Different Mechanisms of Shock Wave Generation and Breakdown Upon Electrical Explosion of Thin Wires in Open Air

Abstract

Summary form only given. Experimental data on the electrical explosion of micron-scale diameter wires with a 10 kA current pulse having a rise rate of up to 50 A/ns are presented. Numerous experiments have made it possible to systemize data on the explosion of copper and tungsten wires in open air. A series of optical images of discharge channels enabled us to form a picture of the motion of explosion-generated shock wave (SW) fronts and the boundaries of dense vapor from the electrical explosion of the wires (EEW).

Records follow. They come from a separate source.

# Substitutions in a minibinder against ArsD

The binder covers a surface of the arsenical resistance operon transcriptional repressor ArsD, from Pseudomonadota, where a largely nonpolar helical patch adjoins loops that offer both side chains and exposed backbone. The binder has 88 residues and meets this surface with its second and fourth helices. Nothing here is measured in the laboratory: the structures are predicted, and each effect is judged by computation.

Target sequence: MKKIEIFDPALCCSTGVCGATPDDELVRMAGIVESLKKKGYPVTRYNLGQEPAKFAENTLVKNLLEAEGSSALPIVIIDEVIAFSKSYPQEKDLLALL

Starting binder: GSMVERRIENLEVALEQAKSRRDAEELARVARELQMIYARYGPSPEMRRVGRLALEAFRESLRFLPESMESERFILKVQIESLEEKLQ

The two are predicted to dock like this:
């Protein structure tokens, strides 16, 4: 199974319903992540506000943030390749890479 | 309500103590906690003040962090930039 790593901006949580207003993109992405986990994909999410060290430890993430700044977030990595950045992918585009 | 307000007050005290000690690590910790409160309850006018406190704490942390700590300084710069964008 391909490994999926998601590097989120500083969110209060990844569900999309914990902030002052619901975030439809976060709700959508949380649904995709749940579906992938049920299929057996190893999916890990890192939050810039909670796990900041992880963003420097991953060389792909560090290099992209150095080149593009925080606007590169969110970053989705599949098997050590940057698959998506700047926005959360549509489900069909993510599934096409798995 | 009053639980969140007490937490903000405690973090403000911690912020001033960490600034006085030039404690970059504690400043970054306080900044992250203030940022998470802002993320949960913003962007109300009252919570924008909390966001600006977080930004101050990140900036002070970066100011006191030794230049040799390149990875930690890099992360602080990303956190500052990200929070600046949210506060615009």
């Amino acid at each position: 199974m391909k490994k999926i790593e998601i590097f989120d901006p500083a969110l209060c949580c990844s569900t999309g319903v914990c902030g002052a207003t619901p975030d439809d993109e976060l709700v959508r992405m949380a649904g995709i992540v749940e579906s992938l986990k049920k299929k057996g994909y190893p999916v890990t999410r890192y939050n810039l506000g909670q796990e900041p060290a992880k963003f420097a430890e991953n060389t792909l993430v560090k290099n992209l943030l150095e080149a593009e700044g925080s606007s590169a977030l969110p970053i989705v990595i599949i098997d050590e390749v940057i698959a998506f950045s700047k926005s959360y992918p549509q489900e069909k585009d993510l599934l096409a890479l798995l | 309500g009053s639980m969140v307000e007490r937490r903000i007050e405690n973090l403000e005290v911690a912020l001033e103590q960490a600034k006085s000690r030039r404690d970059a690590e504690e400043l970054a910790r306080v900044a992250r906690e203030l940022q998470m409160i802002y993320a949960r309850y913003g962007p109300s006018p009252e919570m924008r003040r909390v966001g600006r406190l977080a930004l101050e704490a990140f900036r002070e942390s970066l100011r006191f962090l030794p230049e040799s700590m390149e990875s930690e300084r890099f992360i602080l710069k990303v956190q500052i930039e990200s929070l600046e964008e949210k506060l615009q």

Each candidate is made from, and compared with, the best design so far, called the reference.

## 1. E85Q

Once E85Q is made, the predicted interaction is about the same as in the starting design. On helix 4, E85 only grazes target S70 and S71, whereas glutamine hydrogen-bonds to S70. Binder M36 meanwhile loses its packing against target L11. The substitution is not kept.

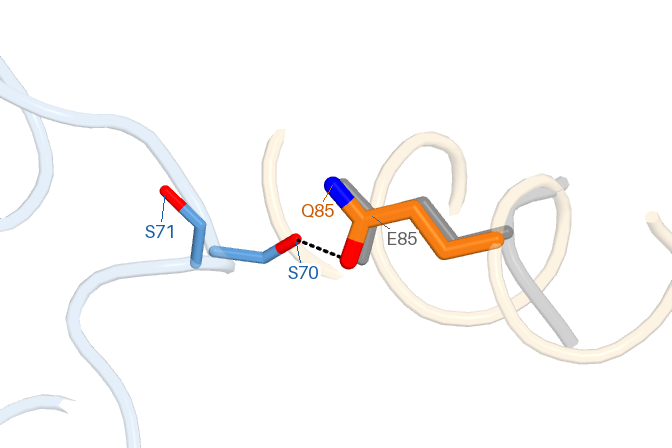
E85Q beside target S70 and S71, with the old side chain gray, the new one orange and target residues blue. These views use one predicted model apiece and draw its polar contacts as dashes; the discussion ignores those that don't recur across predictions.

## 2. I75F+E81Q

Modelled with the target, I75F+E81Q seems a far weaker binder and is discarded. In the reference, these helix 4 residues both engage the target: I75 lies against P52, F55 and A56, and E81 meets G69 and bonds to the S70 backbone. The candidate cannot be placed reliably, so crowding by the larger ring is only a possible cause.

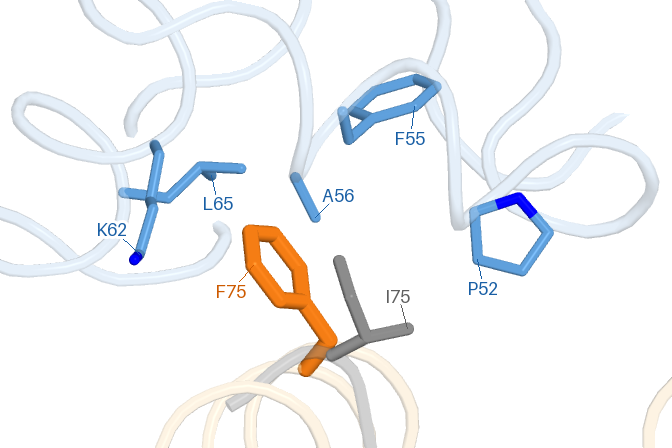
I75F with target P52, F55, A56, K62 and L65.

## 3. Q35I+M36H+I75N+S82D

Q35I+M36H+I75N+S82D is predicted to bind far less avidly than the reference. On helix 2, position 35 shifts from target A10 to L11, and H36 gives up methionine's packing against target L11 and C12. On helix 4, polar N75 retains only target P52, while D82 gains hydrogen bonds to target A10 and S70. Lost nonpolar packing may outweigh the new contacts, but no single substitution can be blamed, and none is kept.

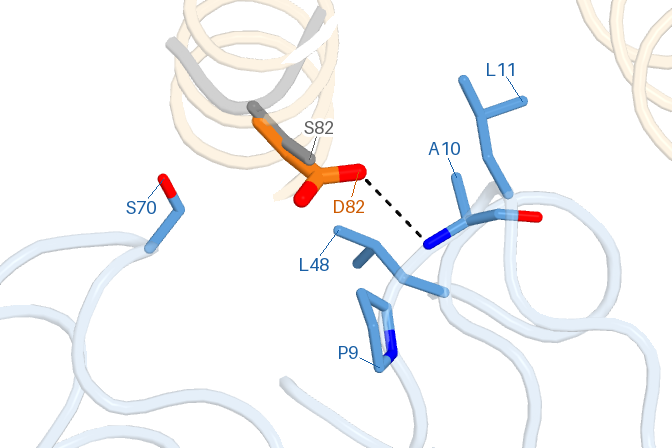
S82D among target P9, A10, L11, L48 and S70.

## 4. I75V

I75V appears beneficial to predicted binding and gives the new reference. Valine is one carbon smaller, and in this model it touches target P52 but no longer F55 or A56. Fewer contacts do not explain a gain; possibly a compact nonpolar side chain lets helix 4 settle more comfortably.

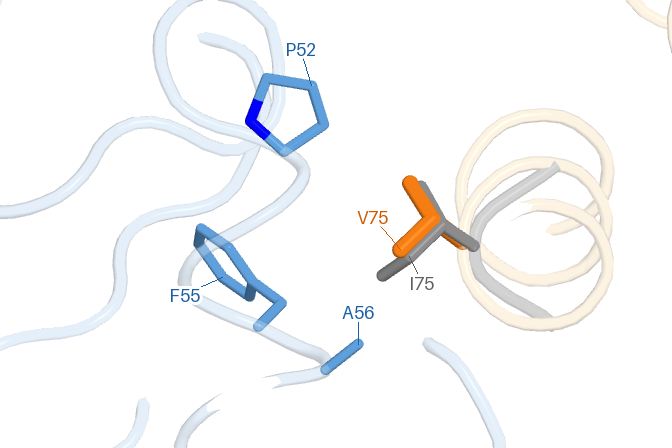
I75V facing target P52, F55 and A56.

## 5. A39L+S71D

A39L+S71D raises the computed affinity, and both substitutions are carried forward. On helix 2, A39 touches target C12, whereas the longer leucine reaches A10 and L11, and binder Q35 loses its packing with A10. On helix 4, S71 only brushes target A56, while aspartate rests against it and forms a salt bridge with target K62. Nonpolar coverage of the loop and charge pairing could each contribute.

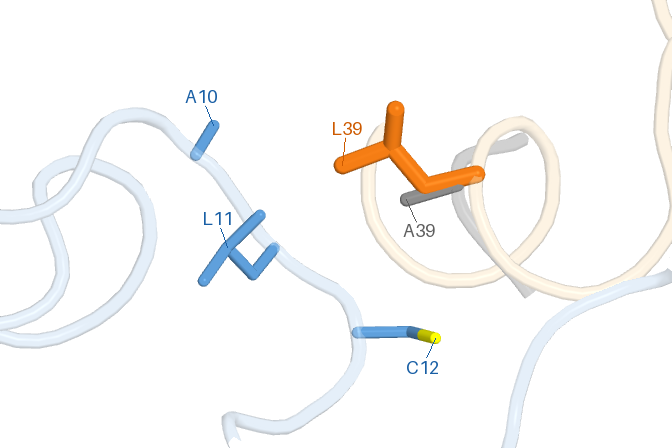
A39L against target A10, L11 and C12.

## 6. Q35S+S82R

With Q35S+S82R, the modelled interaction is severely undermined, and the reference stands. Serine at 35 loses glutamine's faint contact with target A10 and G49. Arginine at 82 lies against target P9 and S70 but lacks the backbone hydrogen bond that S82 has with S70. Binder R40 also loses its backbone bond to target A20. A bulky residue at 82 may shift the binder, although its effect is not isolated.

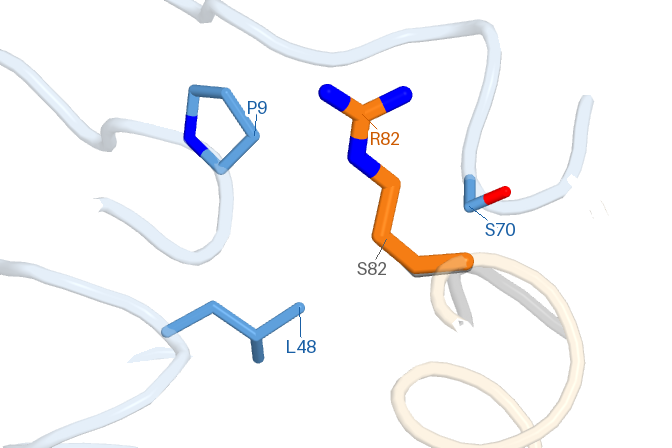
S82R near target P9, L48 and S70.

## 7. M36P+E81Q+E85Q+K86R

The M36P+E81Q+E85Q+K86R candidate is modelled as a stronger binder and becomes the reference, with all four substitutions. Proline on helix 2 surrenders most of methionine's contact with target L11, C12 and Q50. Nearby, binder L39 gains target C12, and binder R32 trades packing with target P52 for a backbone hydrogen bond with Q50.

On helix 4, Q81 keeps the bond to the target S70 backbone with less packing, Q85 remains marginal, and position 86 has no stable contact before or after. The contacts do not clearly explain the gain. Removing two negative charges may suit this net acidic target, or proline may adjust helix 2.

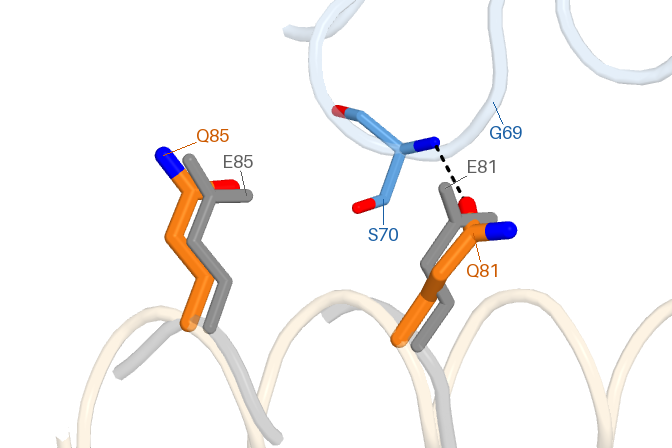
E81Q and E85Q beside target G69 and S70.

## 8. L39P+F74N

This served as the base for constructing a simple model of processes accompanying the generation of a shock wave from the EEW in air. It can also be stated that when wires are electrically exploded in air, a breakdown of the inter-electrode gap is possible in two scenarios, depending to a large extent on the thermophysical properties of the exploding wires. In the first case, the breakdown occurs in the air at the boundary of dense explosion products, e.g., tungsten vapor. The shunting of current hinders further heating of the wire material, and the pressure increase behind the SW front hinders further rapid expansion of wire explosion products. In the second scenario, development of breakdown occurs in the wire material vapor rather than in the surrounding medium. An example of the development of such a process can be observed when low-melting-point copper wire is exploded. The energy continues to be deposited in the wire explosion products, which supports their further explosive expansion. This can explain the noticeable difference in optical shadowgraphs of the discharge channel structure between electrically exploding copper and tungsten wires in air.